■ Data for processing:
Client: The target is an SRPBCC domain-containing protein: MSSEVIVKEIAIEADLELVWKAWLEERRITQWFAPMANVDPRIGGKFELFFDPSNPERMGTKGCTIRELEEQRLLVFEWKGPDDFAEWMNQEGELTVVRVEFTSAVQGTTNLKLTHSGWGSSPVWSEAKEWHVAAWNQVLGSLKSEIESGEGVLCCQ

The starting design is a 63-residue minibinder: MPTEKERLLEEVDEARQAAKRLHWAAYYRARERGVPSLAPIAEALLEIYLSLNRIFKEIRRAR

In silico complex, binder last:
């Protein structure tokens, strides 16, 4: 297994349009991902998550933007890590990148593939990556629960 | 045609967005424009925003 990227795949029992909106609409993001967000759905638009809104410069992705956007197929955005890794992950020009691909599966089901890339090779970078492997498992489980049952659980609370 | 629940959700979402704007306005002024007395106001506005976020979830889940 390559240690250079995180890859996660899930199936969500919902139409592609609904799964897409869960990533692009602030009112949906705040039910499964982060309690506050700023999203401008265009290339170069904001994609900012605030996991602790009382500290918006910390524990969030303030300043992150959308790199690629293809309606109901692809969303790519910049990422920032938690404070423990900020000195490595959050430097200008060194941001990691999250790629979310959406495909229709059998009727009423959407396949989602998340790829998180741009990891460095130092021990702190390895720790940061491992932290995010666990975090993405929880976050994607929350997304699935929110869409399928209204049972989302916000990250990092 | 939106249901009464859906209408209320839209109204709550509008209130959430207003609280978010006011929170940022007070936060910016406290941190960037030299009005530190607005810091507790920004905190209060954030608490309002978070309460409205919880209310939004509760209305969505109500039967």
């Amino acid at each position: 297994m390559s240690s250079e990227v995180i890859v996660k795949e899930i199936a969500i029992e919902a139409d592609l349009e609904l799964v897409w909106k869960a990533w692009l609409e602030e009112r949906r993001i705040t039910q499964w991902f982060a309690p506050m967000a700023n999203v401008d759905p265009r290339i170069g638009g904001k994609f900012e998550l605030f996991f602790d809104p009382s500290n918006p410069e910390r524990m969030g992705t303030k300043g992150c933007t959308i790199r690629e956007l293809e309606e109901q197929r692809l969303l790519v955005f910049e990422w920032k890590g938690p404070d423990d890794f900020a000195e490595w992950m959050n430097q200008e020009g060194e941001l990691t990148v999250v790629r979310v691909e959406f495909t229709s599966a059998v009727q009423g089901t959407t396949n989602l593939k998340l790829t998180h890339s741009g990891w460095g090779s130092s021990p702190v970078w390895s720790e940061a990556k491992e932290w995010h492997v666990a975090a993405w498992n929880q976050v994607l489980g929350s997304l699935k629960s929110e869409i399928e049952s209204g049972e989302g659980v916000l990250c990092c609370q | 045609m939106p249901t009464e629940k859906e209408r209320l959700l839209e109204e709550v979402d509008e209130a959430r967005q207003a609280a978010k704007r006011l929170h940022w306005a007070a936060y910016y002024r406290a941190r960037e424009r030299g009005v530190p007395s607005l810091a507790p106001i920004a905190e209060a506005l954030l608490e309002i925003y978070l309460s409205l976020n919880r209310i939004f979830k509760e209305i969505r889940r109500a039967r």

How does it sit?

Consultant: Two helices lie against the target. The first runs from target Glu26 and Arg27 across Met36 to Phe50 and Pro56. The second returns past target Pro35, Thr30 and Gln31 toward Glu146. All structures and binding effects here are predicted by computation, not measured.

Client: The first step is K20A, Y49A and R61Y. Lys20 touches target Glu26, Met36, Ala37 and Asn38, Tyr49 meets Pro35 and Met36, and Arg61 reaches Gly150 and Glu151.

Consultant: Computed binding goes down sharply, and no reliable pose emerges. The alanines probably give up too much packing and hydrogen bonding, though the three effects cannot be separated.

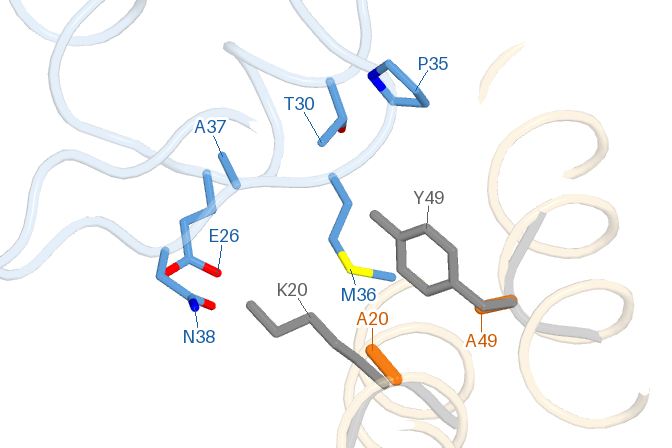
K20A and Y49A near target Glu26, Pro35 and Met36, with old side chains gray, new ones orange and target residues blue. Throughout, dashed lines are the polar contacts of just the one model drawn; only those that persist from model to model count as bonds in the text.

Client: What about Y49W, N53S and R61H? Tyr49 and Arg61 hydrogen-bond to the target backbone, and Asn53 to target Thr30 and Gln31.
* * *
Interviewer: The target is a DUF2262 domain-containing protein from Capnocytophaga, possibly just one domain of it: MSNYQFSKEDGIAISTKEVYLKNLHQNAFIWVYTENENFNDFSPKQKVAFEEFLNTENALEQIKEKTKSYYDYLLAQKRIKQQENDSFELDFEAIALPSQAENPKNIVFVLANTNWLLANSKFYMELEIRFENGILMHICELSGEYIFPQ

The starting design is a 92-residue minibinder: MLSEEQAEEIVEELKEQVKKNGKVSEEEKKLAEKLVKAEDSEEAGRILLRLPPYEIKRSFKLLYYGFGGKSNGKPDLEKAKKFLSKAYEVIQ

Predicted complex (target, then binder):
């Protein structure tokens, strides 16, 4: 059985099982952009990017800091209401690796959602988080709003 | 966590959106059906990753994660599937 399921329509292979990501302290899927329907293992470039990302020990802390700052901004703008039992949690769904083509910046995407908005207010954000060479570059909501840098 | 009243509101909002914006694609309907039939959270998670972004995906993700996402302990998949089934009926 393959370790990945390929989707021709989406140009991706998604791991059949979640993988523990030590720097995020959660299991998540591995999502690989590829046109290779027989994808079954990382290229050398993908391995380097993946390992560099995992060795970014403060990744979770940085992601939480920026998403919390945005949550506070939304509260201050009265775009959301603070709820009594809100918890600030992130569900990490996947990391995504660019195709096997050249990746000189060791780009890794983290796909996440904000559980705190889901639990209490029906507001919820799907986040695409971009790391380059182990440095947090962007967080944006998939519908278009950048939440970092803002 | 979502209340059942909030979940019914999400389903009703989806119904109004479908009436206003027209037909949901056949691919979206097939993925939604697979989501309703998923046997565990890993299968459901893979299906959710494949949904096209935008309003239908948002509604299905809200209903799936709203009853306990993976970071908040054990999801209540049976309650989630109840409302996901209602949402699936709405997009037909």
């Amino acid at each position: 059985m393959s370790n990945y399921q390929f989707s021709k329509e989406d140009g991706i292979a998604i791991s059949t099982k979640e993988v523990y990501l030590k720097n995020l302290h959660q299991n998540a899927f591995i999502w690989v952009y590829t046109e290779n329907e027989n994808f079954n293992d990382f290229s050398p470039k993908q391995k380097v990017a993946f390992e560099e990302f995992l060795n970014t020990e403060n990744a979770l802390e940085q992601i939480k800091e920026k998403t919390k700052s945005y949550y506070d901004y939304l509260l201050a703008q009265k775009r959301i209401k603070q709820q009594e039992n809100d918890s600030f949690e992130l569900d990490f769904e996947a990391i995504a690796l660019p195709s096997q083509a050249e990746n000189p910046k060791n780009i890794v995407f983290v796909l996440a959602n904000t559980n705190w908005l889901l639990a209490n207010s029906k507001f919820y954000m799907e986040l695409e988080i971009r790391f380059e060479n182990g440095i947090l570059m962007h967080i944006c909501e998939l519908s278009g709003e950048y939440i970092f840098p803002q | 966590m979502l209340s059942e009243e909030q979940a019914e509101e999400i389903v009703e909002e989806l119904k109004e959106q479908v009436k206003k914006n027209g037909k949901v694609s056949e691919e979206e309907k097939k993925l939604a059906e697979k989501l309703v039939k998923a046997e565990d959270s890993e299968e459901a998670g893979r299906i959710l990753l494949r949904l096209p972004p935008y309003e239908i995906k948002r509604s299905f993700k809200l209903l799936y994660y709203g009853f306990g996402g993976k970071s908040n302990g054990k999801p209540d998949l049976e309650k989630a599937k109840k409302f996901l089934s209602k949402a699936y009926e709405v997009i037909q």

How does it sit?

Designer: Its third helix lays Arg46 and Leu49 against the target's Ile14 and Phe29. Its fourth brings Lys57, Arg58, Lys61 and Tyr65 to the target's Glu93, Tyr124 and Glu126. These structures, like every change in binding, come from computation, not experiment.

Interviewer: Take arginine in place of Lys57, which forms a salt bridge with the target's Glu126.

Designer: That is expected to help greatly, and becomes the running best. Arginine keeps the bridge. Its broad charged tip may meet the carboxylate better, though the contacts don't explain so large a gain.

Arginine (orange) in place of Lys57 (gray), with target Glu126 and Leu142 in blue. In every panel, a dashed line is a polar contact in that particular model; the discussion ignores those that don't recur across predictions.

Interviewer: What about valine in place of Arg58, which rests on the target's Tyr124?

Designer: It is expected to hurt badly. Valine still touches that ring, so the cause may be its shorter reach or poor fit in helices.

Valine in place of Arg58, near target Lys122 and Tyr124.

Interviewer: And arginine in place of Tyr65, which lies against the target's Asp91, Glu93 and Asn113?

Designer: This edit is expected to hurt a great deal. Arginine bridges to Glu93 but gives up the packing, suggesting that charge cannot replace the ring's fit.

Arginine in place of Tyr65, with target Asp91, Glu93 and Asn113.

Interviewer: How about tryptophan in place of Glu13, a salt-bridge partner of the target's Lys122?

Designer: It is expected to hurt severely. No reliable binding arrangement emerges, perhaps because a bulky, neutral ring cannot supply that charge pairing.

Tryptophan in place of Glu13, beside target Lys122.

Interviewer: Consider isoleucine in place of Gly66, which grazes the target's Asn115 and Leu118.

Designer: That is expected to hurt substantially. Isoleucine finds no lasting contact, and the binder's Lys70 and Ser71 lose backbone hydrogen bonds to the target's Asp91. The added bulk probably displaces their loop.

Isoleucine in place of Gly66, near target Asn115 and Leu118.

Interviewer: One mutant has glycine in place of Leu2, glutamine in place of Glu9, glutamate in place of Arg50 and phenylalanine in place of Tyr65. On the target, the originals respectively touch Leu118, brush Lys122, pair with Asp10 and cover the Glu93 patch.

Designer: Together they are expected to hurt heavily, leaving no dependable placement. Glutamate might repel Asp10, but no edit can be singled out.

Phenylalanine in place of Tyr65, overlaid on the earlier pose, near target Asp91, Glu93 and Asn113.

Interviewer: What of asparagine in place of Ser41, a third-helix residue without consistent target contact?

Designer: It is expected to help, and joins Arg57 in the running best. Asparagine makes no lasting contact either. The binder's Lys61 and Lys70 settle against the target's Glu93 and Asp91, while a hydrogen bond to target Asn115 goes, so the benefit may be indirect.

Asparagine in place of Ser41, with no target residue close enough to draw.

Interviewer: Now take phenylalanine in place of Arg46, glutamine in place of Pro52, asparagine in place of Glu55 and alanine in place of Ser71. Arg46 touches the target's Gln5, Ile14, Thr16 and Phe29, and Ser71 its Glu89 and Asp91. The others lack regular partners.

■ Problem statement:
For each line above that contains the word "help", copy that line.

■ Answer:
Designer: That is expected to help greatly, and becomes the running best. Arginine keeps the bridge. Its broad charged tip may meet the carboxylate better, though the contacts don't explain so large a gain.
Designer: It is expected to help, and joins Arg57 in the running best. Asparagine makes no lasting contact either. The binder's Lys61 and Lys70 settle against the target's Glu93 and Asp91, while a hydrogen bond to target Asn115 goes, so the benefit may be indirect.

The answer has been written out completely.